*WORK INSTRUCTION*.
Please output exactly the part of the records below that opens with the line containing "In the starting design, binder" and closes with the line containing "The first variant", both lines included, and nothing else.

*DATA SECTION*.
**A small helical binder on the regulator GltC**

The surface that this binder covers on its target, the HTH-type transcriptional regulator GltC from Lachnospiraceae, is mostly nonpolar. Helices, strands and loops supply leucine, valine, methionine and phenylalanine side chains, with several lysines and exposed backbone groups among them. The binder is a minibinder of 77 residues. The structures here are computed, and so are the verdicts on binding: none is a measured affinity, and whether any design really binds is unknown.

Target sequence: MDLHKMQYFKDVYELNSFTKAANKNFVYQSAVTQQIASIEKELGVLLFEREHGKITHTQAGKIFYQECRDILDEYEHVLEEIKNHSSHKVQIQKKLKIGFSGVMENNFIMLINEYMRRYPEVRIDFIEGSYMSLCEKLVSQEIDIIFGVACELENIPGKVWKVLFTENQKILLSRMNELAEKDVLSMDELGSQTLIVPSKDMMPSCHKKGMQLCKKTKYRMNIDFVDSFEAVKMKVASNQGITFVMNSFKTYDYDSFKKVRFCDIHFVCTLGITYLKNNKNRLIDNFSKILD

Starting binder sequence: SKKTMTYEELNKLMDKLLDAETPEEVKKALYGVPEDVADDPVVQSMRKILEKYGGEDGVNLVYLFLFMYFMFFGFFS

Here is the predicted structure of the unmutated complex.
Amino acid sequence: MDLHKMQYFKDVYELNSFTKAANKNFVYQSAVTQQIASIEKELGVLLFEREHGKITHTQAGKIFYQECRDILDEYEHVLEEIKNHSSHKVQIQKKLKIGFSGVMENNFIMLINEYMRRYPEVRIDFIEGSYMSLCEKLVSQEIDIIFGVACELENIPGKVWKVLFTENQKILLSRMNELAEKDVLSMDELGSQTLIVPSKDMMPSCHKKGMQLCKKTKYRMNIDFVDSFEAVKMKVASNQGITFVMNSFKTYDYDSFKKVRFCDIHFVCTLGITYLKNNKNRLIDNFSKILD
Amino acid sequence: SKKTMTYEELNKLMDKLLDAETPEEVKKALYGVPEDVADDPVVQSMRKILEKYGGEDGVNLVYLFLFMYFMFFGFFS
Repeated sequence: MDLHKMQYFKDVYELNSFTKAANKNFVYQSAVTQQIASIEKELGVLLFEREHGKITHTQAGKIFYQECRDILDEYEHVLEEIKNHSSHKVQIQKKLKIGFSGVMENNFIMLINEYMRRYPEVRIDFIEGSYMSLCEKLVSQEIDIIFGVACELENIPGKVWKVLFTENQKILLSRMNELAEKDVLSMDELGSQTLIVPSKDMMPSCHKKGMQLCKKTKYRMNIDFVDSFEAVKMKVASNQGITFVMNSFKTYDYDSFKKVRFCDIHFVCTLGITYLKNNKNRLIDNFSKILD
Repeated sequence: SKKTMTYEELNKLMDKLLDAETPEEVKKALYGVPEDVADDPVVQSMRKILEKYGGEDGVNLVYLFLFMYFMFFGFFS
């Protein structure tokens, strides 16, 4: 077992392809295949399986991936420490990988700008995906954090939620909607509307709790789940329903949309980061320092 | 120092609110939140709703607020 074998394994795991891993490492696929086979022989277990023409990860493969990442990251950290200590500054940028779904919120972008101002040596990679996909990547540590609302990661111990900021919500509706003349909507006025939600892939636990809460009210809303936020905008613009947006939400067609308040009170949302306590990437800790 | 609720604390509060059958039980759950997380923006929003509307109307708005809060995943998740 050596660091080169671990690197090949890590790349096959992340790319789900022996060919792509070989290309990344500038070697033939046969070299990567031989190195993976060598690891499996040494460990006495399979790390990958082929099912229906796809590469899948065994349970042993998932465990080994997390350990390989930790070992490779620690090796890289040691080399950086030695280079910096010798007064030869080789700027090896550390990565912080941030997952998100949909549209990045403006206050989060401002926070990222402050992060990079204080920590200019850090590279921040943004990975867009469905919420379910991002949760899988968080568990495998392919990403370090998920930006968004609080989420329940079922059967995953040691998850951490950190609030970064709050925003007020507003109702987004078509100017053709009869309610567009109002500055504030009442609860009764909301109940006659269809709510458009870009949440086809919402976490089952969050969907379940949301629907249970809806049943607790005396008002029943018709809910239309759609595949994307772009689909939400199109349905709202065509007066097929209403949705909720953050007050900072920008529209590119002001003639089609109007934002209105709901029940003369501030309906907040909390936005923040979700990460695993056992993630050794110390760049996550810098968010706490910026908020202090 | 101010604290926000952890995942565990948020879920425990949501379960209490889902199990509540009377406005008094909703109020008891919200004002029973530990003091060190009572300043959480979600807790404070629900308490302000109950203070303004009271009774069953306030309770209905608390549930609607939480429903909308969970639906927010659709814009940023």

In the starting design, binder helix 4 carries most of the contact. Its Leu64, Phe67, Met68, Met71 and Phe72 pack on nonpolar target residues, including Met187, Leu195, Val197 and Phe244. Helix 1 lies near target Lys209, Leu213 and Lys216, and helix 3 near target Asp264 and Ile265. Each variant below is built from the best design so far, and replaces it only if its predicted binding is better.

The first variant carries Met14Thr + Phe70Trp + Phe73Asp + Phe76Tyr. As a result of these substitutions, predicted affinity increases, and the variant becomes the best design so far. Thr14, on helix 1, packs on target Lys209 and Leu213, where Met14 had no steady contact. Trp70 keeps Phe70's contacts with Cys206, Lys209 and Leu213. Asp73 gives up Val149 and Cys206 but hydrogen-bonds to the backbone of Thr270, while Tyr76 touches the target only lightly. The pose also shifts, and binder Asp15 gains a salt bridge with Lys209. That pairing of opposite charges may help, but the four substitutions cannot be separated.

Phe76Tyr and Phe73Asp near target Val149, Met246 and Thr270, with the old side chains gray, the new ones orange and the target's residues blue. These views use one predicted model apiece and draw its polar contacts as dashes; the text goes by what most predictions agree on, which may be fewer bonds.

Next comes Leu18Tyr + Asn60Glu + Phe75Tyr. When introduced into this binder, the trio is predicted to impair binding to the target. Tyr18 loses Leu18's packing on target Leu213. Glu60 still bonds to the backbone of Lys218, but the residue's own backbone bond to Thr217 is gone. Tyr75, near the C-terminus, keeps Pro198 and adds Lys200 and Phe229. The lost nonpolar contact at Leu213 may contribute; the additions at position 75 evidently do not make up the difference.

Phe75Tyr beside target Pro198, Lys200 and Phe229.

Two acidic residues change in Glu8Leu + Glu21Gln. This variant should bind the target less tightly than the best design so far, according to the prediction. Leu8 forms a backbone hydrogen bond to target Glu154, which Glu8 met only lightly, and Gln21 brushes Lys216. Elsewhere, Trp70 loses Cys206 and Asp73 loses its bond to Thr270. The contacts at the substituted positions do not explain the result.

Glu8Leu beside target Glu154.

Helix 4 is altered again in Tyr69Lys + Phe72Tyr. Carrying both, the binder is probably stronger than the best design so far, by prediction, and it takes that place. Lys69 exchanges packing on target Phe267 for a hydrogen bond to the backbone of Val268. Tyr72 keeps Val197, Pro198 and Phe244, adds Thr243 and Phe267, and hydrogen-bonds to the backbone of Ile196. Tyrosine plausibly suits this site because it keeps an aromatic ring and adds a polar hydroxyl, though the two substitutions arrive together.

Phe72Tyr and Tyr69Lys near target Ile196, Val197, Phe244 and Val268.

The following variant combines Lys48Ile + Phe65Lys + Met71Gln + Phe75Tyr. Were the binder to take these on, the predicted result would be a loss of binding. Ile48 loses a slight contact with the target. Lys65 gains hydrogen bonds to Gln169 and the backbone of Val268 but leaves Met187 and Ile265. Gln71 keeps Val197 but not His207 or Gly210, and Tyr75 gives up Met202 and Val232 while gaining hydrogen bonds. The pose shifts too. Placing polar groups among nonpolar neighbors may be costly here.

--

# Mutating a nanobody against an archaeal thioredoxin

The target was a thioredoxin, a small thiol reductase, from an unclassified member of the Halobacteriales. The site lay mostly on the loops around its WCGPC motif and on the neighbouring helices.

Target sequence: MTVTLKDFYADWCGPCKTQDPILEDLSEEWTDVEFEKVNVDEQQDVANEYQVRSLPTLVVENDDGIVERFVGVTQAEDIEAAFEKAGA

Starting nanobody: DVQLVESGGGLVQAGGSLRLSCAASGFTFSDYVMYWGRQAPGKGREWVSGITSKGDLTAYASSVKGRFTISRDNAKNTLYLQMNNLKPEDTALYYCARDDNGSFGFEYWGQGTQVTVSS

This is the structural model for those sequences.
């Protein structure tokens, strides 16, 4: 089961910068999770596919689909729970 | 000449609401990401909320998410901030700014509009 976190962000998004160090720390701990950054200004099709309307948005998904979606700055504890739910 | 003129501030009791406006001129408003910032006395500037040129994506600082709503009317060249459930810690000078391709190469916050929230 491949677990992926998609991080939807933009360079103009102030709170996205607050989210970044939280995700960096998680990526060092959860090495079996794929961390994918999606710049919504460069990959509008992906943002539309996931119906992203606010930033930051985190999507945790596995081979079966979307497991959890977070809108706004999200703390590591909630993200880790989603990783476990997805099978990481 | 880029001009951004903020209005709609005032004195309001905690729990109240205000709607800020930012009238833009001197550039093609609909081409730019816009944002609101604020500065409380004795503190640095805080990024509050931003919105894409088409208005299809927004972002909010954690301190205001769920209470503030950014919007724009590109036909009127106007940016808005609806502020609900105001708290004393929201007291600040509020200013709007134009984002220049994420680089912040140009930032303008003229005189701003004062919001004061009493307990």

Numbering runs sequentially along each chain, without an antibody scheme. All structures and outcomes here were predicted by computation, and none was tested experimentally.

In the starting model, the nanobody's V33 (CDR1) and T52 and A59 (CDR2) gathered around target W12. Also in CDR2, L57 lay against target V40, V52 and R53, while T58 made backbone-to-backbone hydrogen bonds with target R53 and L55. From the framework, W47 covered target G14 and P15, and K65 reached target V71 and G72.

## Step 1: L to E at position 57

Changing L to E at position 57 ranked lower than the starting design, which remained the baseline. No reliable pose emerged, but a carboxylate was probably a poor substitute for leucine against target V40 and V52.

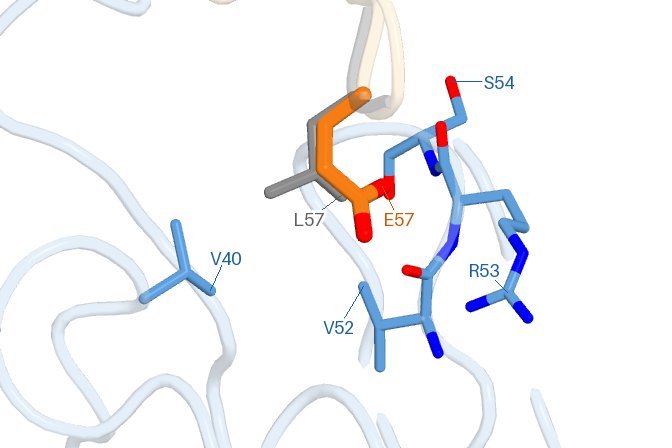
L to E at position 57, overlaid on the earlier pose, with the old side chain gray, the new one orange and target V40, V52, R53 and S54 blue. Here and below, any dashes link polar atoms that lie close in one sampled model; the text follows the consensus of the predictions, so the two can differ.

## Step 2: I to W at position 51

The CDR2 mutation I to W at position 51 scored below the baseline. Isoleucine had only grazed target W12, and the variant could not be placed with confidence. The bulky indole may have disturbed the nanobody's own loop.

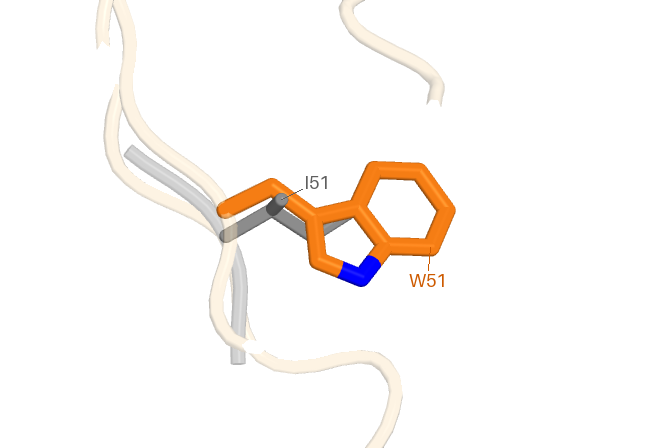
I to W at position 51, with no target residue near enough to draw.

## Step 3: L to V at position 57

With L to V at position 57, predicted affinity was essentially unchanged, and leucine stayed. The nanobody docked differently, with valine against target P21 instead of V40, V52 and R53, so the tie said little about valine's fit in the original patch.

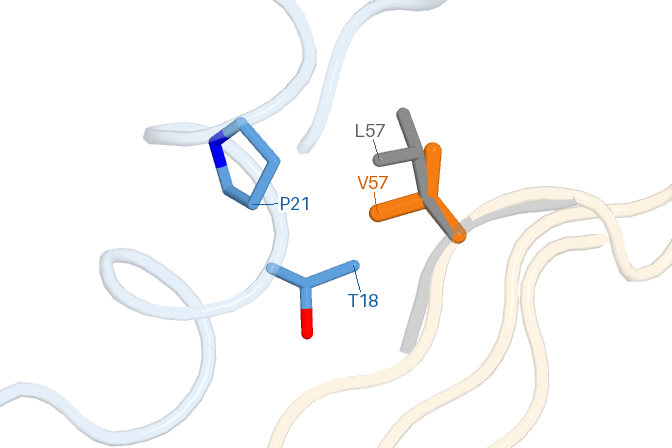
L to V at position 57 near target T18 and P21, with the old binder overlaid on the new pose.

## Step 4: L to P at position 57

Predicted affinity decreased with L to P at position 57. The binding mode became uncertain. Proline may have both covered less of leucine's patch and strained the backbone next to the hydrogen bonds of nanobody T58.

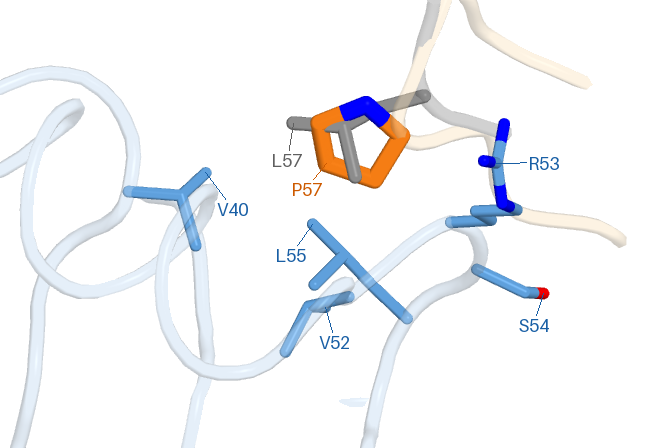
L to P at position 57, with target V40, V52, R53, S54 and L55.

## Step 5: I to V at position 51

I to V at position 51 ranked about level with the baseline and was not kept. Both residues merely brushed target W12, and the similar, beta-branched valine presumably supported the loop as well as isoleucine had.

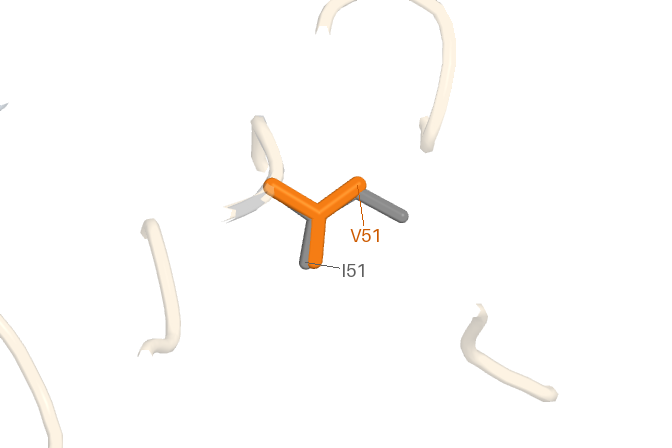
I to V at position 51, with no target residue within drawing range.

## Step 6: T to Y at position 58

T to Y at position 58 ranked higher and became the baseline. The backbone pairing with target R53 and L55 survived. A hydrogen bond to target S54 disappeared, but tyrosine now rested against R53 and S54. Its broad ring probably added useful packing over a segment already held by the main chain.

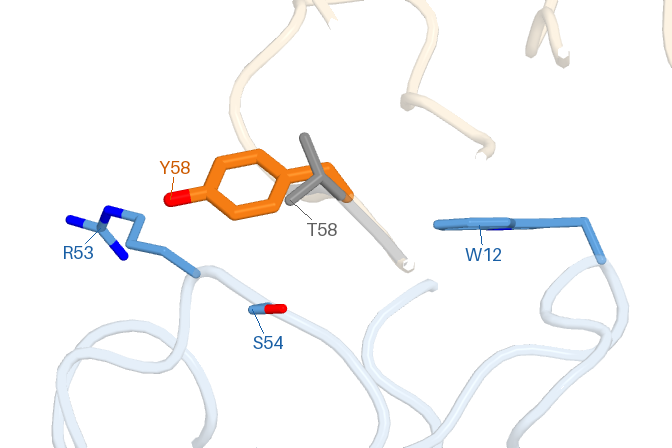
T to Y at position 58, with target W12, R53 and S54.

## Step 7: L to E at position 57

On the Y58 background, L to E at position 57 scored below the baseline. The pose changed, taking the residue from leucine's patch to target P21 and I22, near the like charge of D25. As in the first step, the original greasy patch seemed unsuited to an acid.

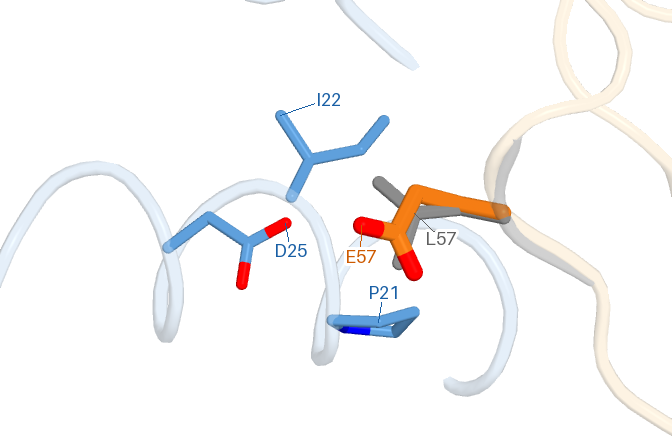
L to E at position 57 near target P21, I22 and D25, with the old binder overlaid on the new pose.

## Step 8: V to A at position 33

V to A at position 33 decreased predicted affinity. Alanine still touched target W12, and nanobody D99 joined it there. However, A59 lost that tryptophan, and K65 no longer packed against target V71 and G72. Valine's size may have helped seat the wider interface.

*YOUR RESPONSE*.
In the starting design, binder helix 4 carries most of the contact. Its Leu64, Phe67, Met68, Met71 and Phe72 pack on nonpolar target residues, including Met187, Leu195, Val197 and Phe244. Helix 1 lies near target Lys209, Leu213 and Lys216, and helix 3 near target Asp264 and Ile265. Each variant below is built from the best design so far, and replaces it only if its predicted binding is better.

The first variant carries Met14Thr + Phe70Trp + Phe73Asp + Phe76Tyr. As a result of these substitutions, predicted affinity increases, and the variant becomes the best design so far. Thr14, on helix 1, packs on target Lys209 and Leu213, where Met14 had no steady contact. Trp70 keeps Phe70's contacts with Cys206, Lys209 and Leu213. Asp73 gives up Val149 and Cys206 but hydrogen-bonds to the backbone of Thr270, while Tyr76 touches the target only lightly. The pose also shifts, and binder Asp15 gains a salt bridge with Lys209. That pairing of opposite charges may help, but the four substitutions cannot be separated.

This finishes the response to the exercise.